Professor A: Problem is, it was priced again, it was a bigger number than two years ago. Greg Brown is in favor of changing to salary plus retirement, but it was not the big problem last year (long serving associates was), and then it was too much money.
Professor T: On the previous point, what’s the data that Greg wants to get. Sounds like we got it already.
Professor A: Total compensation. We can subtract out things, but it’s not exact.
Professor T: Isn’t this just a red herring, something to put the brakes on?

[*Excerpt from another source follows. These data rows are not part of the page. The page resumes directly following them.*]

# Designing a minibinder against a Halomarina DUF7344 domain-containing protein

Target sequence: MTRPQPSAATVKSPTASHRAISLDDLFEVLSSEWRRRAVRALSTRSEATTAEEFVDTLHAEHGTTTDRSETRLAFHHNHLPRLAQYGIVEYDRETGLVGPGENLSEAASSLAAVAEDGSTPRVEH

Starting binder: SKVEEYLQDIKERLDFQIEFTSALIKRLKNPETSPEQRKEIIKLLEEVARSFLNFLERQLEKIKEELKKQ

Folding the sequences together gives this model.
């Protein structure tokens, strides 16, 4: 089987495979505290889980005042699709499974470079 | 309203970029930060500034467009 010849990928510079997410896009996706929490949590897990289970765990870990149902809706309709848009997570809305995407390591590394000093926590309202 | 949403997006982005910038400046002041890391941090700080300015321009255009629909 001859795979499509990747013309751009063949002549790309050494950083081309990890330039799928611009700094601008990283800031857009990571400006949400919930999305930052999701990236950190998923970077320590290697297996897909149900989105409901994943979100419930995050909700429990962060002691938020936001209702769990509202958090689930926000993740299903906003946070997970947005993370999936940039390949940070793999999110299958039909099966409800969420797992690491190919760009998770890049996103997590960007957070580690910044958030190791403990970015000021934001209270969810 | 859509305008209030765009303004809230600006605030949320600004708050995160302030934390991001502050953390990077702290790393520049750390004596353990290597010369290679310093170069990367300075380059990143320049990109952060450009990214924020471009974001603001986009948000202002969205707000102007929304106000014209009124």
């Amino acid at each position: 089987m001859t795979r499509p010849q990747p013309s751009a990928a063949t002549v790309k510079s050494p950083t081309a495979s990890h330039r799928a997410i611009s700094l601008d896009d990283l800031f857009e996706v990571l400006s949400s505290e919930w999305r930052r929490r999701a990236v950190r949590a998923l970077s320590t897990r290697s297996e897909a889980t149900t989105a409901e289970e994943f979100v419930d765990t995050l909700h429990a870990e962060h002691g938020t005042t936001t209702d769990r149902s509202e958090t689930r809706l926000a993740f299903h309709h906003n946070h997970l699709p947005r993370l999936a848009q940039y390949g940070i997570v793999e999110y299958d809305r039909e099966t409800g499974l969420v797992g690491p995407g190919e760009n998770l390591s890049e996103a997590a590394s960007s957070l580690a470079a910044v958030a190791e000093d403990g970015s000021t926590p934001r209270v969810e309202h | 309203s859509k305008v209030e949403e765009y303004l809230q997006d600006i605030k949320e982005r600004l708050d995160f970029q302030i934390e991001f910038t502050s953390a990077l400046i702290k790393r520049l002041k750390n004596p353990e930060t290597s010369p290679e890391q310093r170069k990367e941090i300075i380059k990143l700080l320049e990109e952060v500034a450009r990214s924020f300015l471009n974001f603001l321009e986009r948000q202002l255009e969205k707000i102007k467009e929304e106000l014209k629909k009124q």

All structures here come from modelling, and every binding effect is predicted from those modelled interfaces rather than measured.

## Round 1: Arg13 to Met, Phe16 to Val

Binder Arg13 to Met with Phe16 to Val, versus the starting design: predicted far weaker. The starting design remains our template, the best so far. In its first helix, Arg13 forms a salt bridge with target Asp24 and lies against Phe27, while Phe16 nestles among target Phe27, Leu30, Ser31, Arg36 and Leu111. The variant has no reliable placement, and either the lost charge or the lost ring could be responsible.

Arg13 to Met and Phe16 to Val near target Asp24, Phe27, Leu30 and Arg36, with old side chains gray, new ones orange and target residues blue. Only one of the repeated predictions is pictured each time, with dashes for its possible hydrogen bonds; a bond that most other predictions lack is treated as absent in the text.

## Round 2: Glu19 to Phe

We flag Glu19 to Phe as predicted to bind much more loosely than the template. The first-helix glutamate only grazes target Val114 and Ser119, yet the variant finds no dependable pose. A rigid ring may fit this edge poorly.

Professor B: AAUP provides a spreadsheet every year. We are in agreement to receive pages 1&2 of the full report. It gives full details. It’s easy to pull out 2 lines from that report. I think Mark & I are philosophically different on salary + retirement. There’s an open question about moving to this other system. At the moment it sounds like we will gain b/c college is generous about healthcare benefits, but if we switch schemes, they might be less so.
Professor A: I’ll try to explain to Greg that he has the data.
Professor W: I thought the problem was that we don’t have particularly good health coverage compared to peers. That some of the schools have really good health coverage.
The group then debated the relative merits of our healthcare system. University of Penn far superior.
We also revisited the goals of addressing the 41 – whether or not remedying the “clawback” would perpetuate the inequalties. We have discussed this at previous meetings.
AAUP wants to express its appreciation to Matt for work on sanctuary.
Other agenda items: healthcare after retirement.
Frank M. relayed how poorly college handles retirement before 65 the salary is offered in one lump sum, bad tax implications.. Fourteen years ago faculty had a choice as to how to get paid. So now you lose more than half to taxes. Administration would be punished by us staying if it isn’t a good deal to retire. We also have to consider the problem of the poor support of health care in retirement, $1,000 a year. We adjourned near 5 pm, thanks everyone for coming.